Content starts

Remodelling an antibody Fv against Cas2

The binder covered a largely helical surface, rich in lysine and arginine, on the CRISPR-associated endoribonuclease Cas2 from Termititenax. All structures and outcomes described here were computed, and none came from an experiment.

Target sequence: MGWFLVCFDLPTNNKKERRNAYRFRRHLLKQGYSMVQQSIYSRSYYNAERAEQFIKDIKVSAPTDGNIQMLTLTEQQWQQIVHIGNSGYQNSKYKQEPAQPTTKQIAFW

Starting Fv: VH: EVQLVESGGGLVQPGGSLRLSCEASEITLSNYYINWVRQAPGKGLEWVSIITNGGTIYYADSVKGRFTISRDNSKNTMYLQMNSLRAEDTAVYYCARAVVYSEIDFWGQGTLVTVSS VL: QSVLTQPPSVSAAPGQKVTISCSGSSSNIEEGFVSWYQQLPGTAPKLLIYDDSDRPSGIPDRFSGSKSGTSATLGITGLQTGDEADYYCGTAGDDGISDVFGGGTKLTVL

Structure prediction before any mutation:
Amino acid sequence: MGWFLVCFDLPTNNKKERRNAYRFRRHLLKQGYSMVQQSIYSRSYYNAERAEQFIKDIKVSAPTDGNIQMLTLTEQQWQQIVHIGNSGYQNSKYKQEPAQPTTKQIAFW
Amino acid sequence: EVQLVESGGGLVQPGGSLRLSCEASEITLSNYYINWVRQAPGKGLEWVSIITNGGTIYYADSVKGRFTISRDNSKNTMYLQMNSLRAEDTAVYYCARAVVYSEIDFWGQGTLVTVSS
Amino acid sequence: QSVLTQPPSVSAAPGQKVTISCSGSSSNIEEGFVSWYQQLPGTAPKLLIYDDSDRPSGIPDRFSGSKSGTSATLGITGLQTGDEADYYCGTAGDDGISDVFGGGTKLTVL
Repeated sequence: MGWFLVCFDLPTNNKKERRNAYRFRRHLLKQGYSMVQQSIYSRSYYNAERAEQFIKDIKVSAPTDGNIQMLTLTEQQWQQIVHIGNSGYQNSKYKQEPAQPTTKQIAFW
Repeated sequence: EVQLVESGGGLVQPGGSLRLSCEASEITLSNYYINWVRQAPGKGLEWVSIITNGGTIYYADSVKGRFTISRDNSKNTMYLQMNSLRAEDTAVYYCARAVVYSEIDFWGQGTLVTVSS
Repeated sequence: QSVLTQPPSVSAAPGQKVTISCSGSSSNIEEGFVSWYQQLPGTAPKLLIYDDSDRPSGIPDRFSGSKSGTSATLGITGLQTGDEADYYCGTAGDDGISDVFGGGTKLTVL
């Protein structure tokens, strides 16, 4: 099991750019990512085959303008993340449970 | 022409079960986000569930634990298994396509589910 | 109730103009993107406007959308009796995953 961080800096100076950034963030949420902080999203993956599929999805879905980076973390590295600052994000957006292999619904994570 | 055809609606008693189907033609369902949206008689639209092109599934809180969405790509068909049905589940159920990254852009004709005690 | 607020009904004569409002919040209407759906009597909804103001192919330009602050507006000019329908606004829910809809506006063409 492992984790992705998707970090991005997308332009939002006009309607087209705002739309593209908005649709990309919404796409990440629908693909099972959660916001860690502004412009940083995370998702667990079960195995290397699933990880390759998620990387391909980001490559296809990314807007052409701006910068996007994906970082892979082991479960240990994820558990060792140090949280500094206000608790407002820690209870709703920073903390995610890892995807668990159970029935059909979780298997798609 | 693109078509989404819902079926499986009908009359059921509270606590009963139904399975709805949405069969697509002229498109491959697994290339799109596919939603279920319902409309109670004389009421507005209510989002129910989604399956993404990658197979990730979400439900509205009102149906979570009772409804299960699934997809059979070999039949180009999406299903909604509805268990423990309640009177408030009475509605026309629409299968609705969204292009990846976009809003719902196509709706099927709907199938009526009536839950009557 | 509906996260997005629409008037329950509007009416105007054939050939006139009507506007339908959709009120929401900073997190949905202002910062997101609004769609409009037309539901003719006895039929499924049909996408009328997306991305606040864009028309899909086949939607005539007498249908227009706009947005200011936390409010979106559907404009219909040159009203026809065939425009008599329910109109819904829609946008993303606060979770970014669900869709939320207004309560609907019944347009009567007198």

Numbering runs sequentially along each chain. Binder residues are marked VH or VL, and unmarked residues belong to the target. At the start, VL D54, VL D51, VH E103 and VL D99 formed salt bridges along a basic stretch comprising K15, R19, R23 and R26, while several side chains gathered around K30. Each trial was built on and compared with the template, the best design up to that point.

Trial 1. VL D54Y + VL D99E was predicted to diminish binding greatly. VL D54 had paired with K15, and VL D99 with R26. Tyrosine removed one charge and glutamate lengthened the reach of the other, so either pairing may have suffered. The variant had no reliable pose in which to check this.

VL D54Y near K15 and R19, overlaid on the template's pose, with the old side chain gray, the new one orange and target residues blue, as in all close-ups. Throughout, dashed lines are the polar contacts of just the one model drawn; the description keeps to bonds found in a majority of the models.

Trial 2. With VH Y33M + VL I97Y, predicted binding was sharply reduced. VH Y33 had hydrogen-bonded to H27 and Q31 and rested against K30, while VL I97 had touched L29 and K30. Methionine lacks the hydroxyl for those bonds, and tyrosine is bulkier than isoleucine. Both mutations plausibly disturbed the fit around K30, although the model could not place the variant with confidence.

Content ends
Content starts

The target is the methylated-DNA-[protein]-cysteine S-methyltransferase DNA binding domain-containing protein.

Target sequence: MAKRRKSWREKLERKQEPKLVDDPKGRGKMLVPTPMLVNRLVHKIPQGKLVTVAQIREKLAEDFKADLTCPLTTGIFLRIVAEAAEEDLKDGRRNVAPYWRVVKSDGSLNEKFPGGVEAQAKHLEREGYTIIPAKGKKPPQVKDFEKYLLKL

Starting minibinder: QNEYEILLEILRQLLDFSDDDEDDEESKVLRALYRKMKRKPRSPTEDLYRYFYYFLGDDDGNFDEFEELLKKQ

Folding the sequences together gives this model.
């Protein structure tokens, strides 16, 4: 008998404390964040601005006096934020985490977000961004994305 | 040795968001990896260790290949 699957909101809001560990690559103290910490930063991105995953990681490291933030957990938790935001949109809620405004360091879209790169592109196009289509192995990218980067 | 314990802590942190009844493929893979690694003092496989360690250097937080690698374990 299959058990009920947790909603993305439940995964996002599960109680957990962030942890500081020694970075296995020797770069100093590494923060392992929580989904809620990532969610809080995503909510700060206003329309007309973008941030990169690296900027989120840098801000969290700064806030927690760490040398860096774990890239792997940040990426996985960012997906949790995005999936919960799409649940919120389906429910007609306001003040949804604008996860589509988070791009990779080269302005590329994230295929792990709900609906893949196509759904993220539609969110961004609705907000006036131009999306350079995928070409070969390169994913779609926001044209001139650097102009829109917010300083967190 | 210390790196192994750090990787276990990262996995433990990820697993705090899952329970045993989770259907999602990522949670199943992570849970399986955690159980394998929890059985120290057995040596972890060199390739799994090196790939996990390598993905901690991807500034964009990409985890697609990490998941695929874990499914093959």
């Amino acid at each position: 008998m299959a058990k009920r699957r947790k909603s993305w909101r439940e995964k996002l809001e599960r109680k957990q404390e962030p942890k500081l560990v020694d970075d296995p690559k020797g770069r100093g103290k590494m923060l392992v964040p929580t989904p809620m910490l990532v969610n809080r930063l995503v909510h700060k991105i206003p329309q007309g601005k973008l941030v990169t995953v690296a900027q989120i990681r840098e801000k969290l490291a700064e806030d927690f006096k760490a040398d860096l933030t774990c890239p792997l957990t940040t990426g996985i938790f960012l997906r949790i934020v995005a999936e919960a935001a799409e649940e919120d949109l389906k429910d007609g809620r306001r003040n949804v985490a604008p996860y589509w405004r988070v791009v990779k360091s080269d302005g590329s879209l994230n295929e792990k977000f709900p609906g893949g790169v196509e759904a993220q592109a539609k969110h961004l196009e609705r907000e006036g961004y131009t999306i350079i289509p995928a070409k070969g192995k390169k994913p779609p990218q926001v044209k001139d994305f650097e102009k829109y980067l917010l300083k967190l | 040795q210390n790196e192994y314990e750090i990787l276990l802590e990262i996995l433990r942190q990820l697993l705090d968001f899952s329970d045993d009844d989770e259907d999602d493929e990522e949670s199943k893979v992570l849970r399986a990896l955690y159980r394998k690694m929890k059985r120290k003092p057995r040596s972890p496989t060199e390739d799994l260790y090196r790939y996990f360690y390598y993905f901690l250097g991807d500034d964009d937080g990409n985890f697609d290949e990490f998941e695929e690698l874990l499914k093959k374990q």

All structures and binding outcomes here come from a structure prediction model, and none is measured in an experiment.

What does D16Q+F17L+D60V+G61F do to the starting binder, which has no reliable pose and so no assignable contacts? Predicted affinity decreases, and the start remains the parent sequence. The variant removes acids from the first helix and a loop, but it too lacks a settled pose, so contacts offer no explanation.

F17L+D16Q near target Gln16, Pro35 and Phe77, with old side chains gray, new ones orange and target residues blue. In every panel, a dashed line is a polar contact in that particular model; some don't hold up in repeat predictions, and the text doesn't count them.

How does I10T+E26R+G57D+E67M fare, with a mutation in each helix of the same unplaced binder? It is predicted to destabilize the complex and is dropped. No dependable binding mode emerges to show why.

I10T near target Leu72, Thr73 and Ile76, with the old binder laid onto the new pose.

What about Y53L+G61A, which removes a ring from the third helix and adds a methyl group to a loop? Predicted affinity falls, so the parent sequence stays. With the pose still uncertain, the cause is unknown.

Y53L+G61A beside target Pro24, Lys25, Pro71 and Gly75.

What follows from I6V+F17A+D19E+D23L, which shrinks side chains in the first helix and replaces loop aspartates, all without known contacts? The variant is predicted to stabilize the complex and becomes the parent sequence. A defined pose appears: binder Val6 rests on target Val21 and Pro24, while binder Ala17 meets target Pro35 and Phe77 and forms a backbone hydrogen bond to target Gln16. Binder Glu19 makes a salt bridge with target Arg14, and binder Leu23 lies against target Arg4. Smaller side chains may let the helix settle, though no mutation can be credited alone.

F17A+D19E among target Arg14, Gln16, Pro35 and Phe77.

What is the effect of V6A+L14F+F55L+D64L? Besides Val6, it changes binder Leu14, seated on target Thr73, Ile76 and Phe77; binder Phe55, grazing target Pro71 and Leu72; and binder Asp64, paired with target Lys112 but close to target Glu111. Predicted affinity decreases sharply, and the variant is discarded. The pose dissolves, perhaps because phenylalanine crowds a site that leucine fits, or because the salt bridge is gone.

Content ends

→ Problem
Above are the records; copy exactly the lines from the line with "How does I10T+E26R+G57D+E67M" through the line with "What is the", both included.

→ Expected output
How does I10T+E26R+G57D+E67M fare, with a mutation in each helix of the same unplaced binder? It is predicted to destabilize the complex and is dropped. No dependable binding mode emerges to show why.

I10T near target Leu72, Thr73 and Ile76, with the old binder laid onto the new pose.

What about Y53L+G61A, which removes a ring from the third helix and adds a methyl group to a loop? Predicted affinity falls, so the parent sequence stays. With the pose still uncertain, the cause is unknown.

Y53L+G61A beside target Pro24, Lys25, Pro71 and Gly75.

What follows from I6V+F17A+D19E+D23L, which shrinks side chains in the first helix and replaces loop aspartates, all without known contacts? The variant is predicted to stabilize the complex and becomes the parent sequence. A defined pose appears: binder Val6 rests on target Val21 and Pro24, while binder Ala17 meets target Pro35 and Phe77 and forms a backbone hydrogen bond to target Gln16. Binder Glu19 makes a salt bridge with target Arg14, and binder Leu23 lies against target Arg4. Smaller side chains may let the helix settle, though no mutation can be credited alone.

F17A+D19E among target Arg14, Gln16, Pro35 and Phe77.

What is the effect of V6A+L14F+F55L+D64L? Besides Val6, it changes binder Leu14, seated on target Thr73, Ile76 and Phe77; binder Phe55, grazing target Pro71 and Leu72; and binder Asp64, paired with target Lys112 but close to target Glu111. Predicted affinity decreases sharply, and the variant is discarded. The pose dissolves, perhaps because phenylalanine crowds a site that leucine fits, or because the salt bridge is gone.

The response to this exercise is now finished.